Jean Arp participated in Dada [more] activities in Zurich in the teens; during the mid-twenties he allied himself to a certain extent with Surrealism [more], which had assimilated many of the tendencies of Dada. Although Arp resisted the program of the Surrealists, he shared their faith in unfettered creativity, their celebration of spontaneity, and their antirational stance.

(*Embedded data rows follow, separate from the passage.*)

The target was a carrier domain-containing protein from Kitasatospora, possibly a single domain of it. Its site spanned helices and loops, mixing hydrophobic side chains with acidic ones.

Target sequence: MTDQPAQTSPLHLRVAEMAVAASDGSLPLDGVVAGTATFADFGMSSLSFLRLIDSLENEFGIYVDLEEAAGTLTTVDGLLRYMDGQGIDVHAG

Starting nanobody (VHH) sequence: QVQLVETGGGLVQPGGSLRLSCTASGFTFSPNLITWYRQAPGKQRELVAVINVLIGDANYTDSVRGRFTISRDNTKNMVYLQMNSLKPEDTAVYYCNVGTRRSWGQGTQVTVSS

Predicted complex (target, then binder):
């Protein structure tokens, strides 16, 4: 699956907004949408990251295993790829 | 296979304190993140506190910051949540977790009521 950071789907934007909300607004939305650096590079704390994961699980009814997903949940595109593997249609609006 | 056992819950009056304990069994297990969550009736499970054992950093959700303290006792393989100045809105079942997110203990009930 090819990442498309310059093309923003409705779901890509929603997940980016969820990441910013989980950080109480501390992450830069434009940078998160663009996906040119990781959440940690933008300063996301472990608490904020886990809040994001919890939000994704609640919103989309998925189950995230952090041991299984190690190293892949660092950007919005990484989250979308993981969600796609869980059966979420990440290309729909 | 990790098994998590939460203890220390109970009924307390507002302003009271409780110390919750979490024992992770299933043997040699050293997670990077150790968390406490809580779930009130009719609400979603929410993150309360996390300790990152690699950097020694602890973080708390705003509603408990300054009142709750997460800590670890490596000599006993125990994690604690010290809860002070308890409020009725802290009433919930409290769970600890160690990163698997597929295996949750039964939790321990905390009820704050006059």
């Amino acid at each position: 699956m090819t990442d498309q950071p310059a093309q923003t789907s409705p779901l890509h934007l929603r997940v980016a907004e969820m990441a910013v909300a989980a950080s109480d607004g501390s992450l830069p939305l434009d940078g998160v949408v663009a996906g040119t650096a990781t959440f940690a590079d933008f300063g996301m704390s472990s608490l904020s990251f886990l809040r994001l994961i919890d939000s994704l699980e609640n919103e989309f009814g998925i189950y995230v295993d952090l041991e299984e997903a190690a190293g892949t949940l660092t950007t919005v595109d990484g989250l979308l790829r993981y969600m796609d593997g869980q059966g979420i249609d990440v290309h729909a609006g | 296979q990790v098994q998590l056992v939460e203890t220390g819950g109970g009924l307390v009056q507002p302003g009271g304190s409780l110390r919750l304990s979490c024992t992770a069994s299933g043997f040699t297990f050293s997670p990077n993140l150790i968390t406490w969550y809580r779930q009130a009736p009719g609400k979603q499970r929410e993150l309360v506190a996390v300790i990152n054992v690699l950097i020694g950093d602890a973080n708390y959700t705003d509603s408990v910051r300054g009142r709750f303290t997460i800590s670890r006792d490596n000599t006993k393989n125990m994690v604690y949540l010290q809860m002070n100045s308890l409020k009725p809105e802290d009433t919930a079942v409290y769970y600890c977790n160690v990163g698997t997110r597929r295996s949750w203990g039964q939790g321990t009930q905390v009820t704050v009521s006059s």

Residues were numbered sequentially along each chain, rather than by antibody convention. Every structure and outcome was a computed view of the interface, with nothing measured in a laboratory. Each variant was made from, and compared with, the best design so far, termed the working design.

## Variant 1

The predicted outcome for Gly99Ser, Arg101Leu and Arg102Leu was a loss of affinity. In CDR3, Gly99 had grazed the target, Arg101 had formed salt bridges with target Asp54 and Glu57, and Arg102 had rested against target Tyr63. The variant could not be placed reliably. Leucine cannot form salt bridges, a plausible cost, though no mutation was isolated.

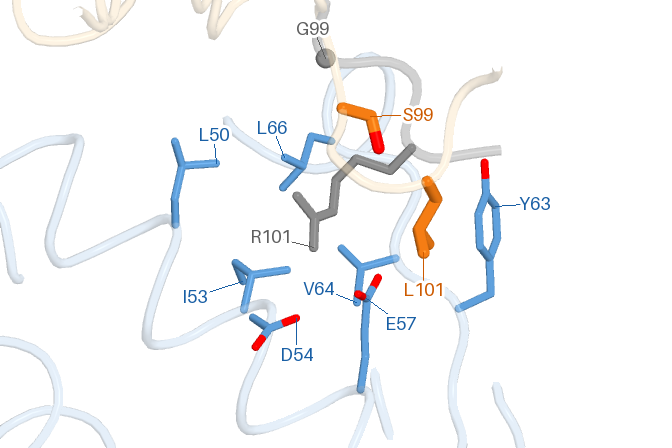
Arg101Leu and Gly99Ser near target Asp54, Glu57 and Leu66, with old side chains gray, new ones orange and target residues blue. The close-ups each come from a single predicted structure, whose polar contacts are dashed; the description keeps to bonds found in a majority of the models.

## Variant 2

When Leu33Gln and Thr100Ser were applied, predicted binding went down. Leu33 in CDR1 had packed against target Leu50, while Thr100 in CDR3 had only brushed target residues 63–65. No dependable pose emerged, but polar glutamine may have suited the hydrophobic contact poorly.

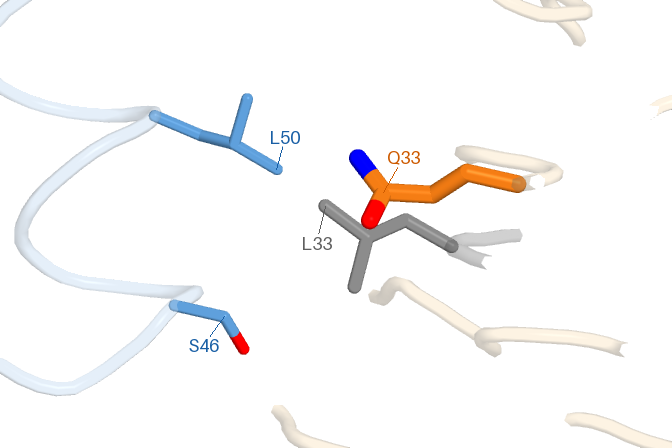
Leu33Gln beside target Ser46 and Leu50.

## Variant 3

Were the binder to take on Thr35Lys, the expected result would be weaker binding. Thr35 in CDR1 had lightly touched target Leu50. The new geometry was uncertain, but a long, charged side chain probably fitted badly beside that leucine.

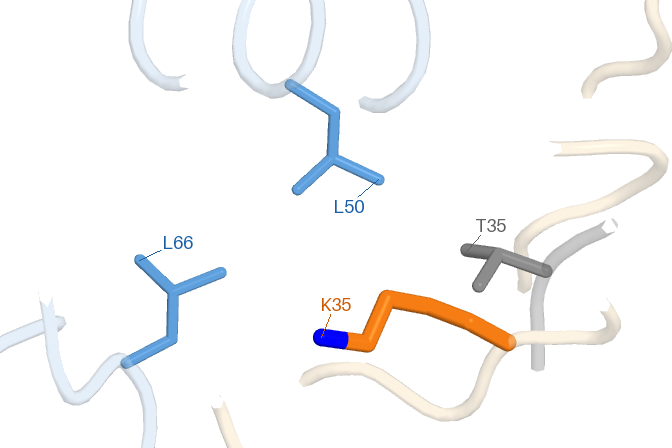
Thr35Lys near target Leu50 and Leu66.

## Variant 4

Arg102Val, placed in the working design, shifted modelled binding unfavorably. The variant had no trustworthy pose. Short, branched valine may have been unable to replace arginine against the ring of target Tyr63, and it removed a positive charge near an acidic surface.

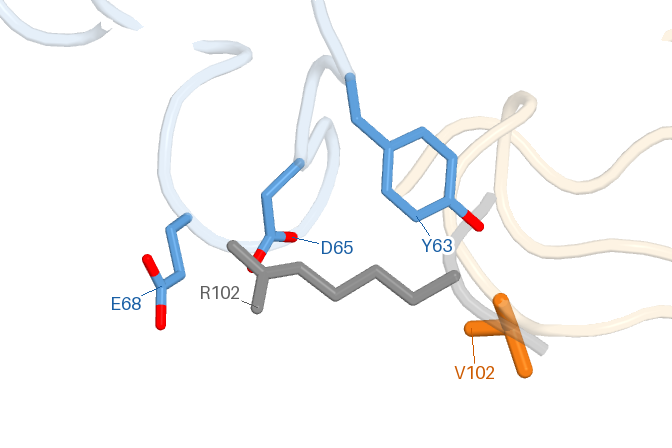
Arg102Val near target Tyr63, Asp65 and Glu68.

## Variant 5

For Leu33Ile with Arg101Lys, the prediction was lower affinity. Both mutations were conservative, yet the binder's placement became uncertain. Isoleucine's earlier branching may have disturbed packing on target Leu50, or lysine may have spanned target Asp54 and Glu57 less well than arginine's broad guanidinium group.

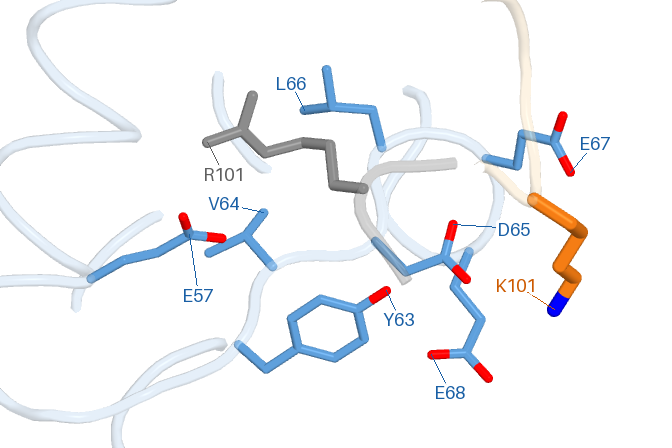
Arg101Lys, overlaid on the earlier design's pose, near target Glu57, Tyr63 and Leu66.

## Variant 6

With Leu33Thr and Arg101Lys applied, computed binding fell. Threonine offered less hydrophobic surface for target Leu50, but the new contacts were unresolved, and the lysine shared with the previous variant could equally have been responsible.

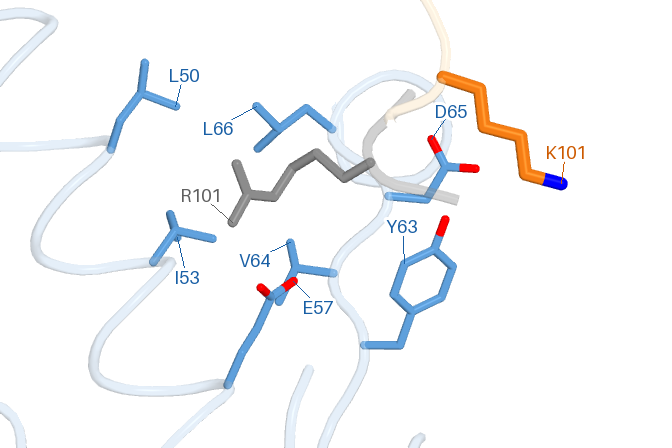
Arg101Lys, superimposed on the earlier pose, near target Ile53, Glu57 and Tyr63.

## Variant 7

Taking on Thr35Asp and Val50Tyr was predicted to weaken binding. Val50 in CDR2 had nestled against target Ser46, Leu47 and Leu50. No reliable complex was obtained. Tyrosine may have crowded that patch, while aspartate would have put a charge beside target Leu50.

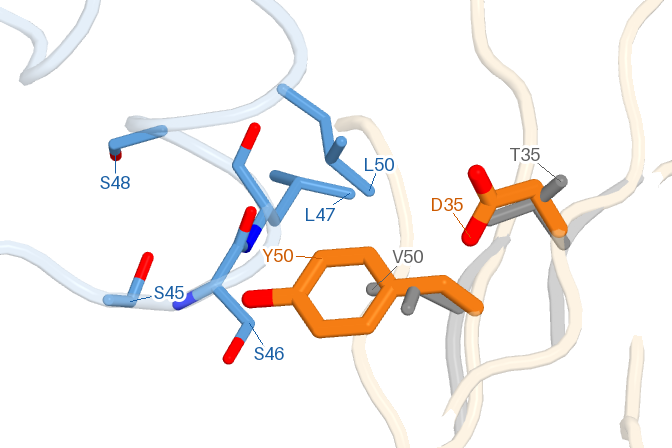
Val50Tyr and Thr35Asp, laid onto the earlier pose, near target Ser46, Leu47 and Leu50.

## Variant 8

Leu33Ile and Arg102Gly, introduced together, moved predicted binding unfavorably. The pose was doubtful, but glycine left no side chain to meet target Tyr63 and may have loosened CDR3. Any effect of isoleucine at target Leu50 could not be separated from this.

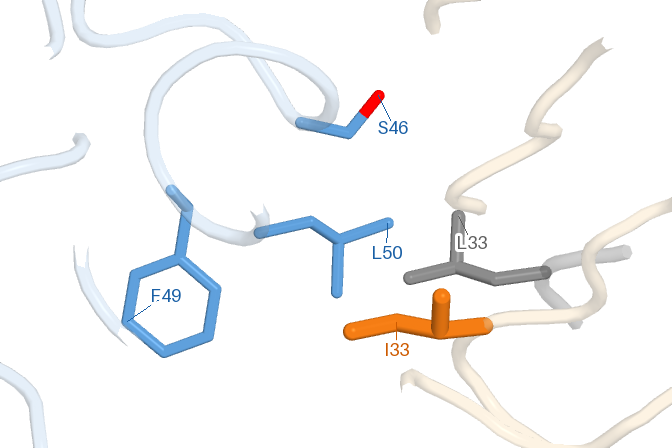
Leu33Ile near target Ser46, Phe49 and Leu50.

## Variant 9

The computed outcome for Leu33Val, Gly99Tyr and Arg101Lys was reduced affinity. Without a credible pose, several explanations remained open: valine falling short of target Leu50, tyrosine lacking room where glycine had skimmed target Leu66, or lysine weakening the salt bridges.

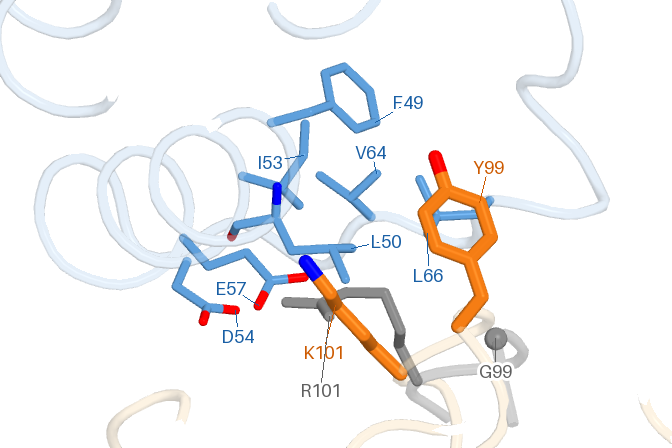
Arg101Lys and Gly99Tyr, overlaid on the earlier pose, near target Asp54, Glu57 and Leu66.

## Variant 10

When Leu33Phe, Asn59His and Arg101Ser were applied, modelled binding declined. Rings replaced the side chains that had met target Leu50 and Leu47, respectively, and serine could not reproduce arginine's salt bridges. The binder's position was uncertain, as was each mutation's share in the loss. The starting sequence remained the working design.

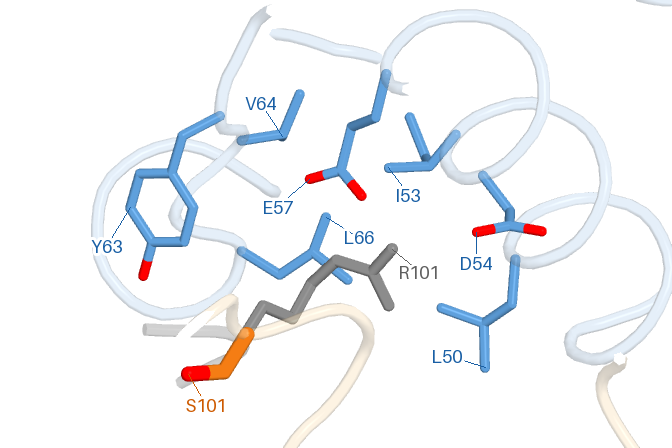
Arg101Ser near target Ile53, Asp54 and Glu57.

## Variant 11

He executed his first monochrome wood reliefs in 1914, adding the element of color two years later. Comprised of discrete wood forms mounted individually on wood supports, these reliefs are assembled like collages rather than carved. Arp continued to make reliefs throughout his life. By combining aspects of painting, collage, and sculpture, the reliefs of the teens and twenties served in some sense as a bridge to his sculpture in the round. Arp regarded his simplified forms as emblems of natural growth processes. As he wrote: “I looked for new constellations of form such as nature never stops producing. I tried to make forms grow. I put my trust in the example of seeds, stars, clouds, plants, animals, men, and finally in my innermost being.”1 According to Arp, his works carried their own momentum and arrived at organic solutions subject as much to the laws of chance as to his conscious manipulations. He commented on the “ridiculous” analogies of forms that resulted from this process; his descriptive titles, such as that of the present work or Shirt Front and Fork or Dress with Eye and Navel, were often correspondingly whimsical.

Lucy Flint

1. J. Arp, “Looking,” in Arp, exh. cat., New York, 1958, p. 12.